The board is directed toward the afterlife and consciousness, however, and as such - these rants do not belong here. They are self indulgent, selfish and not geared toward the afterlife, or a general discussion. WF - you are truly creating your own hell - despite counseling and effort by myself and others to stop you. Sorry to hear it, but you talk and talk and don't truly take advice. So, you are making your bed of reality; now you will have to sleep in it. Pleasant dreams, dear one. |
Title: Re: Wishing to make a mistake on this website Post by recoverer on Oct 26th, 2005 at 10:59am
[quote author=Justin2710
But, its does us no good to concentrate on the negatives... I use to do that with politics and the way this country is going. And i tried practical solutions, but i found you can't treat a spiritual problem solely through material means... And my anger towards the system, wasn't doing me, or anybody any good. I believe we should care, and try to change things, but accept the things we cannot change and be a bit more detached and impersonal to life and ourselves.. I HEAR YOU ON THE ABOVE. I WAS ANGRY ABOUT POLITICAL THINGS FOR A WHILE, BUT FINALLY REALIZED IT DOES NO GOOD TO GET ANGRY. People that suffer a lot emotionally, i've noticed, are always the ones that think most about themselves, even if they are bascically nice and good people... But it seems selfishness, and habitual self centeredness automatically makes people feel crappy in life.. I know cause i've been very immersed in this in the past, and occasionally get caught up in it the present. I'VE ALSO SEEN PEOPLE ACT IN THE ABOVE MANNER. IT'S LIKE THEY FORGET ABOUT THEIR GOOD HEARTS, WHEN DIFFICULTY COMES THEIR WAY. With Love[/quote] |
Title: Re: Wishing to make a mistake on this website Post by blink on Oct 26th, 2005 at 12:16pm
White Feather,
When I encouraged you to make your own mistakes my purpose was to encourage you in a general way. That was sincere advice from my own life experience. I won't involve myself in your topics again. This type of posting that you did here is self-destructive and completely unrelated to the purposes of the forum. It is sad to me because everyone here has offered you so much kindness. Goodbye, and I wish you the best. respectfully, blink |
Title: Re: Wishing to make a mistake on this website Post by Spitfire on Oct 26th, 2005 at 12:27pm
In the end the only person who can help you is yourself.
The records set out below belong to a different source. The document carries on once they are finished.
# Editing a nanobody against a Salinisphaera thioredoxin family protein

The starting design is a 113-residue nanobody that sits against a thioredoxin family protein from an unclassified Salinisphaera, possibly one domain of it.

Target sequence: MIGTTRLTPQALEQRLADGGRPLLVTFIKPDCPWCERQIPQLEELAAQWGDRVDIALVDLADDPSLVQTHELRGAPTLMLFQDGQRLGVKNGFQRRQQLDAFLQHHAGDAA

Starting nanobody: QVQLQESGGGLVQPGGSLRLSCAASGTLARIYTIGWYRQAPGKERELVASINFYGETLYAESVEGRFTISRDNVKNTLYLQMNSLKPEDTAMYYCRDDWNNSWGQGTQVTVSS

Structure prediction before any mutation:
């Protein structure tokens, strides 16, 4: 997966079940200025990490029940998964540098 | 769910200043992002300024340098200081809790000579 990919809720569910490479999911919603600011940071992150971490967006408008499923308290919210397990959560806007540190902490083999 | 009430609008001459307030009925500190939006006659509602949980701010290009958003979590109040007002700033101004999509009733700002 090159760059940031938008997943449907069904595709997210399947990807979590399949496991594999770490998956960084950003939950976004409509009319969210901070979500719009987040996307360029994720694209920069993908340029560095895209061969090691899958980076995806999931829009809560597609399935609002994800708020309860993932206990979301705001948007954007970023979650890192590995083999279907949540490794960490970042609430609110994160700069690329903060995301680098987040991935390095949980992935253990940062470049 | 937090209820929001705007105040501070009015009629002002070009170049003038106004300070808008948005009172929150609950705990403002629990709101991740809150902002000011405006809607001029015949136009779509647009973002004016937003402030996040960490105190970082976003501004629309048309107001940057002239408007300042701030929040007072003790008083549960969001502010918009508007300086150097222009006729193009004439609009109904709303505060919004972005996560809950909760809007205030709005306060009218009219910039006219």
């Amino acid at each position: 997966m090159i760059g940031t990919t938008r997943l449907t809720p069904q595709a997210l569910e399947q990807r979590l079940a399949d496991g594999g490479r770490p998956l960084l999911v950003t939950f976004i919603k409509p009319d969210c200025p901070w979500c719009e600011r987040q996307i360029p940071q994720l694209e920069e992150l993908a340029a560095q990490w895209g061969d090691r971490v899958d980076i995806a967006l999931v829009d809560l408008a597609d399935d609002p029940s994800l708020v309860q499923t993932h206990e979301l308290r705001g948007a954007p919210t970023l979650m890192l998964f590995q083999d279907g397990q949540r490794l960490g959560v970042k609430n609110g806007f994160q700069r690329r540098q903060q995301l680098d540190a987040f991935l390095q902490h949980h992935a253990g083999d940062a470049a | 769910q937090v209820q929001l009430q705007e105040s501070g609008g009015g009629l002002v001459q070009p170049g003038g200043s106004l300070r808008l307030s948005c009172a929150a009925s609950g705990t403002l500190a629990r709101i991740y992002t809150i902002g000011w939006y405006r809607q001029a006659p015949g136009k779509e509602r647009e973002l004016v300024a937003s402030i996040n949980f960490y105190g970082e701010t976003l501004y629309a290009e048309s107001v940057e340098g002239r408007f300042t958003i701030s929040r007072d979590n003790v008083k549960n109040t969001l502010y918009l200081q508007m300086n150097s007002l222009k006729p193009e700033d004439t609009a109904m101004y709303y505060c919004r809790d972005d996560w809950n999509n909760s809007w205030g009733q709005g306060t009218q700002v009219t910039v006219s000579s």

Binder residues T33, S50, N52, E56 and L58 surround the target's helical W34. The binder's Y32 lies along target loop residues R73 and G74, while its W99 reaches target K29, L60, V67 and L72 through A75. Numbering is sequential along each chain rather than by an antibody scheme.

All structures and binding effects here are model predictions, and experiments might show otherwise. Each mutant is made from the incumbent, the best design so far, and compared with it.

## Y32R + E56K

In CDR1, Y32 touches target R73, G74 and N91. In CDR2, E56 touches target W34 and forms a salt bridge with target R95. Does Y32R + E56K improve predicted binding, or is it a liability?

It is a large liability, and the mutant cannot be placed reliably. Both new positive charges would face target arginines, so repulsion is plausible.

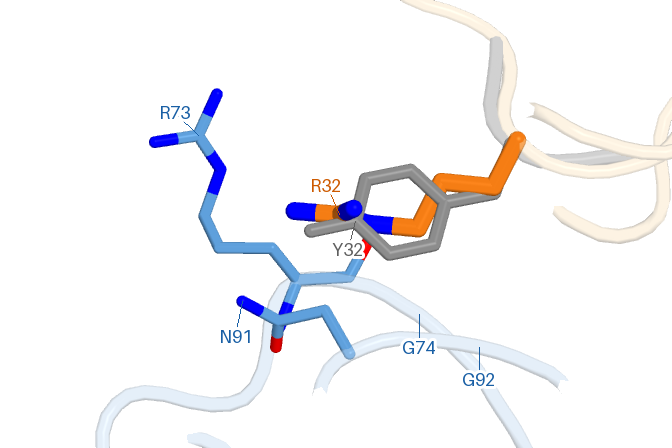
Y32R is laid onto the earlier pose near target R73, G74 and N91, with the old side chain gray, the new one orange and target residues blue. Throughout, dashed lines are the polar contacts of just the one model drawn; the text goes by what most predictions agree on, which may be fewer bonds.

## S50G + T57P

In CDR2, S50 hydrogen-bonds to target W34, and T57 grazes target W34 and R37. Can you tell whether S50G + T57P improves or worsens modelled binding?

Try to understand, that "love" may not exist. Can you describe what love is? Do you know when you have achieved it? the answer = no. So how do you know when you have been given it from other people? The simple answer is you dont. Your the one who is acting strange around here, your posts come across as a beaten/wife, or child might. Theres ALWAYS someone worse off then you, so stop crying about split milk, and help yourself out of your problems, with or without the advice from people on this board. But what you said about the people on the board and money, is very true. I asked why they did'nt claim the 1 million dollar prize for proving that OBE'S are real. The answer = they dont need money. My reponse = you may not need money, but it sure takes the sting away from being poor. If loveness was a major goal of people, then a 1 million dollar donation to the "spitfire needs a new plasma tv charity". would have created much love. But i have recieved no check, which cleary indicates love is a fairy tale, (in C1 anyhow). |
Title: Re: Wishing to make a mistake on this website Post by recoverer on Oct 26th, 2005 at 12:41pm
Well, love doesn't cause people to be dumb. At least ways not unconditional love. If anything it will cause people to act intelligently.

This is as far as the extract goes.